Ak Parti ilk yıllarında Avrupa Birliğine koştu ve Türkiye’nin hem vatandaşına kapalılığını hem de dünyaya olan kapalılığını ortadan kaldırdı. Bu elbette cinayetler ülkesinin sahiplerini rahatsız etti ve Ak Parti’yi devirmek için düğmeye basıldı. Yıl 2007 olduğunda hala yerli yerinde duran 301. gibi bir garabet madde üzerinden Hrant Dink 19 Ocak’ta öldürüldü. Peki, iktidarını kaybetmek istemeyen Ak Parti’nin ne yapması beklenirdi? Hiç kuşkusuz bu cinayetin üzerine gitmeli ve devletin içinde işlemiş bu elinde yüzyılın kanı olan katilleri temizlemesi. Buna yönelik adımlar da atıldı. Ergenekon soruşturması başladı. Yeni Anayasa tartışmaları hız kazandı. Bu arada bu ülkenin Başbakanı çıktı, “Ben bile bu ülkenin Başbakanı olarak bir şey yapmaya kaldığım zaman statüko karşıma dikiliyor, kımıldamıyorum” dedi. Yani bu ülkenin insanlarının zaten bıktığı katilleri bu ülkenin insanlarına şikayet etti. Seçime gidildi ve bu şikayet yerini buldu. Ak Parti tekrar iktidara tek başına geldi. Evet, artık statükoya karşı daha istikrarlı ve güçlü adımlarla gidebilirdi Başbakan, iktidar onundu, bu ülkenin insanları tam yetki vermişti. Fakat gelin görün ki, Başbakanşikayet ettiği statüko ile bunu yapmak yerine bir ‘anlaşma’ yoluna girdi ve o statükoyu yok edecek Ergenekon davasının savcısını görevden ‘terfi’ adıyla aldı. Avrupa Birliği hayallerde yaşamaya mahkum bırakıldı, Dink davası palas pandıras, sanık unutularak kapatıldı ve tabii bir de Uludere Katliamı yaşandı. Başbakanı ‘MİT krizi’ de kendisine getiremedi. Ne Özel Harp Dairesi’nde arama yapan hakimin orada ne bulduğunu öğrendik hatta ne de bu arama nedeniyle hakime gönderilen 8 adet kalaşnikof mermisinin kimler tarafından gönderildiği bulundu. Her ne anlaşmasına varıldıysa biz yine başa döndük. “Geçmiş suçların ve cinayetlerin” hesabını soran dürüst bir parti olarak kitlelerin kalbini kazanan Ak Parti zor zamanlarını da neden iktidara tekrar tekrar getirildiğini de unuttu. Kendi koalisyonunu kendisi oluşturdu.

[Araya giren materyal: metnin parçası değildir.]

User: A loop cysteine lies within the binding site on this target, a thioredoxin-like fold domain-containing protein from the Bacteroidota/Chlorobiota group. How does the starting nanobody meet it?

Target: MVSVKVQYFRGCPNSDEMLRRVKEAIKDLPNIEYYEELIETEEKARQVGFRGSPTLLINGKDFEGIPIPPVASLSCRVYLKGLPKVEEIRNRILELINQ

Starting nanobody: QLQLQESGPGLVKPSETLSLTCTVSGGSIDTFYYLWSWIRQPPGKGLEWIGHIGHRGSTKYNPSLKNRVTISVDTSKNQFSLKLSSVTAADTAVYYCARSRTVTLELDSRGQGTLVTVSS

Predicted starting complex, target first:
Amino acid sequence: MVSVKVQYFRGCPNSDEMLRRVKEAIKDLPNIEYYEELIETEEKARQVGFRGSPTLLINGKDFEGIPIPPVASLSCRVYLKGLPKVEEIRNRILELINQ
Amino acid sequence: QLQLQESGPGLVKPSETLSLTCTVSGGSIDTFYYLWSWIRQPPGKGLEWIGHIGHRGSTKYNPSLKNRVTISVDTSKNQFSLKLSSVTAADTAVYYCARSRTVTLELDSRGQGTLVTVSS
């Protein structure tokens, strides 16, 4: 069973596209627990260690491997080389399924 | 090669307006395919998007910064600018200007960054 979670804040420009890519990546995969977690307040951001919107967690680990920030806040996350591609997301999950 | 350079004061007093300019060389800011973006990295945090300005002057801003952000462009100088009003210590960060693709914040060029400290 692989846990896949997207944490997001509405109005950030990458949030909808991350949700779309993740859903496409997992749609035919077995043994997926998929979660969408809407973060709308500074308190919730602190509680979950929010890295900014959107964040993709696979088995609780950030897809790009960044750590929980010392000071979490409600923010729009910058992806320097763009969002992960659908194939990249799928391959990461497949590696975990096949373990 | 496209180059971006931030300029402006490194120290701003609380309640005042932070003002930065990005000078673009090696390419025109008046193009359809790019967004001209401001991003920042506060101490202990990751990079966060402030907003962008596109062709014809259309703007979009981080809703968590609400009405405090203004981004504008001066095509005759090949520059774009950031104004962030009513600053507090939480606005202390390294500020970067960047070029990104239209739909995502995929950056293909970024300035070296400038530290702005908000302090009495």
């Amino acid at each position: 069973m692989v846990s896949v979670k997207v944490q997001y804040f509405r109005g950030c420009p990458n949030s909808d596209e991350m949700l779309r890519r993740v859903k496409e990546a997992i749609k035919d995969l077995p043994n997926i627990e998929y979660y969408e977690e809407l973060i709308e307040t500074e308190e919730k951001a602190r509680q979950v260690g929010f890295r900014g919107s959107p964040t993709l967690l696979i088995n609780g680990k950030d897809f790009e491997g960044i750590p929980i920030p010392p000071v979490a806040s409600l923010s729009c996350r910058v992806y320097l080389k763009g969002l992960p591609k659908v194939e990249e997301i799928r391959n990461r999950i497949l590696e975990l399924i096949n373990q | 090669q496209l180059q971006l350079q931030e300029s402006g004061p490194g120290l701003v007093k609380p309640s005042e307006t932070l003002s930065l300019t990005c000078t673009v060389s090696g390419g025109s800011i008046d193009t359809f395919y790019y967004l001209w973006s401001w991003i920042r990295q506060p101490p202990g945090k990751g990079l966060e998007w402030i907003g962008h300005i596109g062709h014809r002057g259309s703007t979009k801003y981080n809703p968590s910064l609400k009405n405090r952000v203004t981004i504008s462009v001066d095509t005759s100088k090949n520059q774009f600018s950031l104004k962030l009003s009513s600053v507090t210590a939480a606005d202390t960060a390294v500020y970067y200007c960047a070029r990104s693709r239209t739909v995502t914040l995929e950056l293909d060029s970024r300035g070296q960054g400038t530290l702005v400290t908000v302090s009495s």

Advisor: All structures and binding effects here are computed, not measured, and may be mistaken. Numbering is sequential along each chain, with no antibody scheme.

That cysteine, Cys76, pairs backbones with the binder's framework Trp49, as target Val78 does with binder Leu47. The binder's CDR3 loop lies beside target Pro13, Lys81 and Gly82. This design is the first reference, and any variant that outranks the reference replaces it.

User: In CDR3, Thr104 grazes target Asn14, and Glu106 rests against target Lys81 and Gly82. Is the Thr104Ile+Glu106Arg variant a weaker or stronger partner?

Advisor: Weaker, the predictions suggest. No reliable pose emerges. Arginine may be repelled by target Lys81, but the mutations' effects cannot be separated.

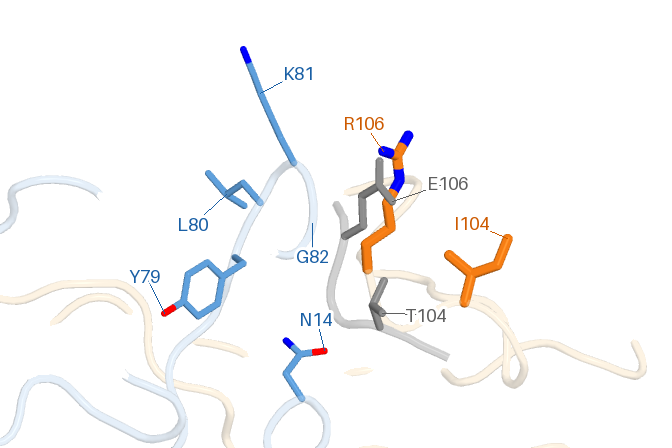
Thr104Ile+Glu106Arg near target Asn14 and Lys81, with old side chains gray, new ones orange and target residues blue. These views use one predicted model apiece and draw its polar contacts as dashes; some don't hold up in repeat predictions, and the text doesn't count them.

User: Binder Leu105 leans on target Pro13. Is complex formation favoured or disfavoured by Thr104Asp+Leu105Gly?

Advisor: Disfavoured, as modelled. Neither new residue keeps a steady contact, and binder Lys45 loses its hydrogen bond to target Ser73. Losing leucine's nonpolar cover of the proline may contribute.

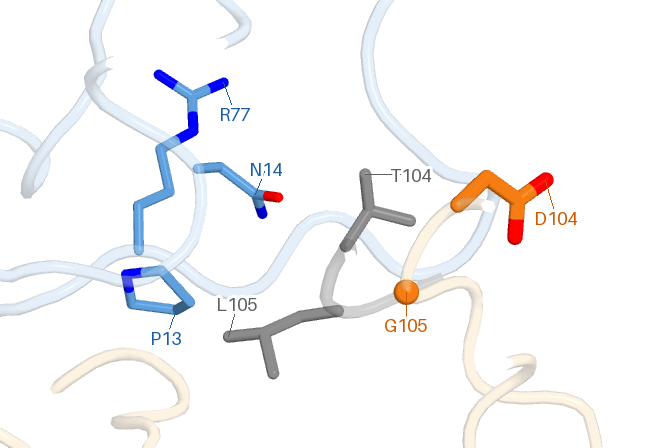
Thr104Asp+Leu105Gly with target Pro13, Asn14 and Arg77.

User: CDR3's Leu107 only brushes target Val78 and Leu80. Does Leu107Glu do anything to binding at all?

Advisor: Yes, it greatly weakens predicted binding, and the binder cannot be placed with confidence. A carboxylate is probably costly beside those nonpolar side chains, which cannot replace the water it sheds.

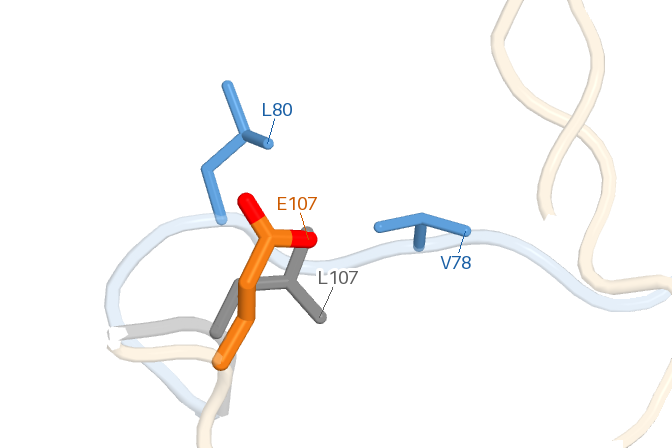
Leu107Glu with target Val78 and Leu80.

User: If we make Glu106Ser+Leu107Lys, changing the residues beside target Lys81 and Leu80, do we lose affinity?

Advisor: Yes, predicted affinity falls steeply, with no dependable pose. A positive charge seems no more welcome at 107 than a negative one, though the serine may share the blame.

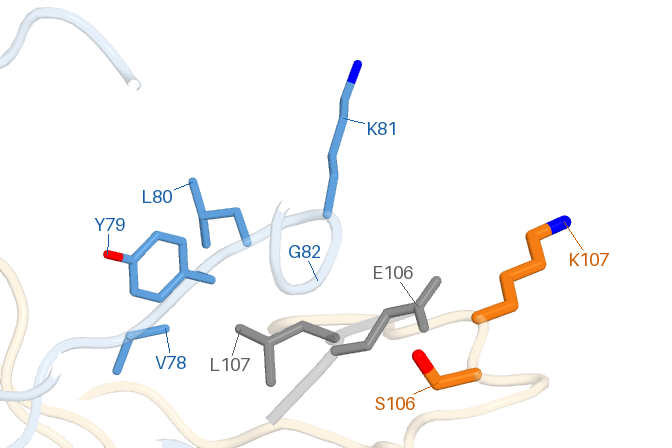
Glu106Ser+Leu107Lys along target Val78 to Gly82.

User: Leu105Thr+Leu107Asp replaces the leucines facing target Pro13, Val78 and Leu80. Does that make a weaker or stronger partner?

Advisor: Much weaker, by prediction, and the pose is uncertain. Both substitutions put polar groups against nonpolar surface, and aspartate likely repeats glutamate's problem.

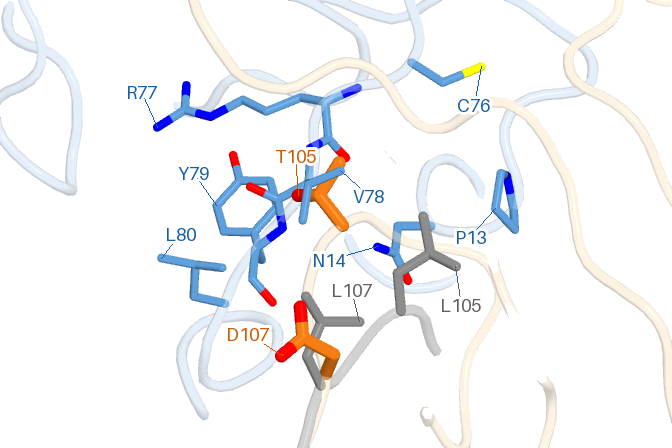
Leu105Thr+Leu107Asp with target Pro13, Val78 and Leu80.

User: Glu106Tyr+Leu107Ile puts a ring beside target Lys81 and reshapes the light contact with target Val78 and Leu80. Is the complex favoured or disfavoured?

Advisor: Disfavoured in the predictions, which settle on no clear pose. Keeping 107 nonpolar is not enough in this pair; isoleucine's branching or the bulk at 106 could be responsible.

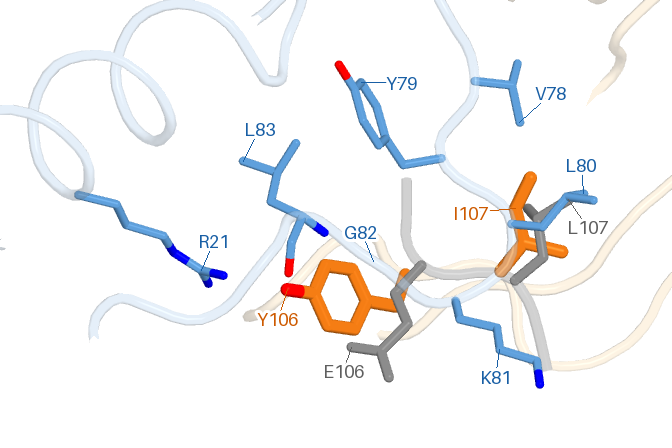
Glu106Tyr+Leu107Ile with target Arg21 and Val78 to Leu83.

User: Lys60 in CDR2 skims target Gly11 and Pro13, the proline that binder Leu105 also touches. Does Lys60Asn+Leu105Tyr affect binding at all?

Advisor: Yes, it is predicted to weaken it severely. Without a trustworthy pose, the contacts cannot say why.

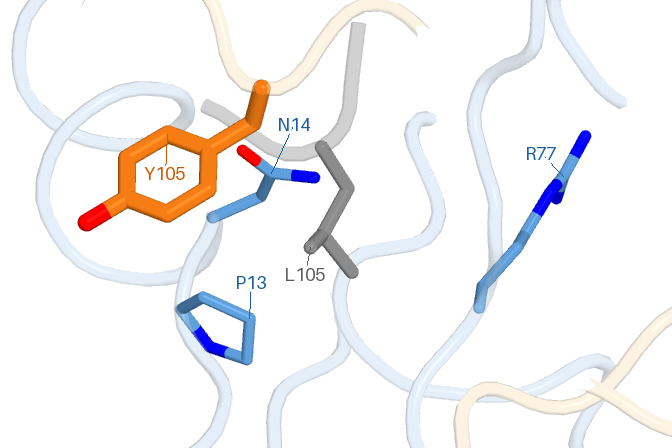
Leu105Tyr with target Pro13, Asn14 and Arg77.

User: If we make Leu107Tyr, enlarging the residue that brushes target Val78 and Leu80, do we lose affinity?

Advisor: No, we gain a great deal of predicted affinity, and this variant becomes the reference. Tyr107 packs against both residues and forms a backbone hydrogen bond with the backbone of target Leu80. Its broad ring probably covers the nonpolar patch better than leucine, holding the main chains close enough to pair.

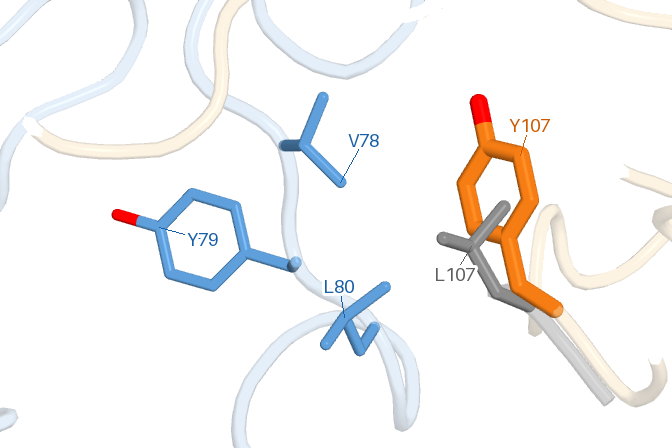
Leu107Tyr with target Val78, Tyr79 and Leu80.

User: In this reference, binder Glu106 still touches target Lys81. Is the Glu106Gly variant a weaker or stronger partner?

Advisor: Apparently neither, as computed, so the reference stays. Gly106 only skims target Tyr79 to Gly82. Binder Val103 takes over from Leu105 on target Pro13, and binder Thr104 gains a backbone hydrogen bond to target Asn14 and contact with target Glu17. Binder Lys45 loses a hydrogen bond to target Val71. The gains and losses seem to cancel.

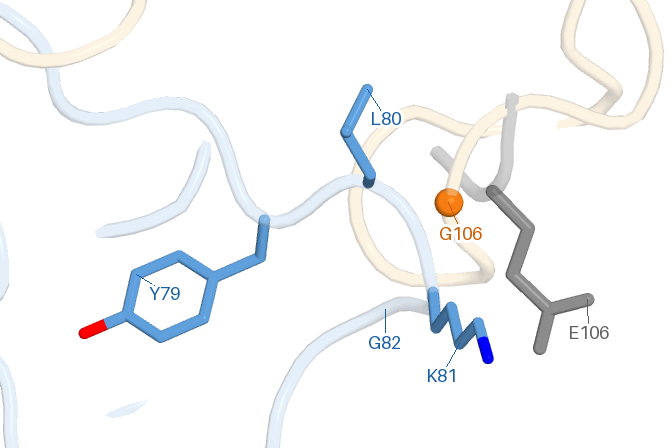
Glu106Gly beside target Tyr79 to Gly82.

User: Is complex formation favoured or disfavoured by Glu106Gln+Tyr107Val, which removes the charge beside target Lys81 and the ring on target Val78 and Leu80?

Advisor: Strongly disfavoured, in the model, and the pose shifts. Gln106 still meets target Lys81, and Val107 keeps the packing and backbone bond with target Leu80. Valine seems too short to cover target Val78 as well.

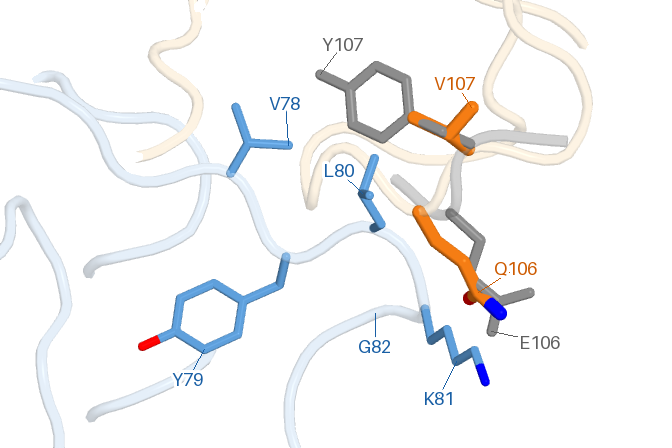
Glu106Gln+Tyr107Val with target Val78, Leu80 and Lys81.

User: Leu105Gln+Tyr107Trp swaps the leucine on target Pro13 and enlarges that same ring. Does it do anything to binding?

Başbakan geçtiğimiz aylarda tekrar bürokrasiden şikayet etmişti. Unuttuğu tek ve en önemli husus zaten o bürokrasiyi yok etmek üzere o koltuğa tekrar oturtulduğuydu. Ergenekon savcısını görevden almak, Sayıştay kanunu ve Kamu İhale kanunu ile yapboz gibi oynamak için oturtulmadığıdır. Bunlar yapıldığı taktirde zaten o bürokrasinin gücüne güç katılmış olunuyor. Ve Başbakan’ın yine unuttuğu en önemli şey, bu ülkenin insanların bıktığı o kirli dönemlerin iktidarlarıdır. Onlarda mütemadiyen kendi koltukları için ‘anlaşmalar’ yaptılar. Bu ülkenin tarihi de bize her zaman göstermiştir ki, her kim ise iktidar koltuğunda oturan eğer bu devletle aynı masaya oturup, pazarlık yaparak yönetimi eline almaya kalkmışsa hep kendi iktidar koltuğunun altını kendi oymuştur.Bu anlaşmalar darbelerle sonuçlanmış ve koalisyon hükümetleri yaratmıştır. Aynı noktaya tekrar gelinmiş görünüyor. Bu sefer Ak Parti kendi koalisyonunu yaratıyor. Devlet ve Ak Parti ortak iktidarının son dönemecindeyiz.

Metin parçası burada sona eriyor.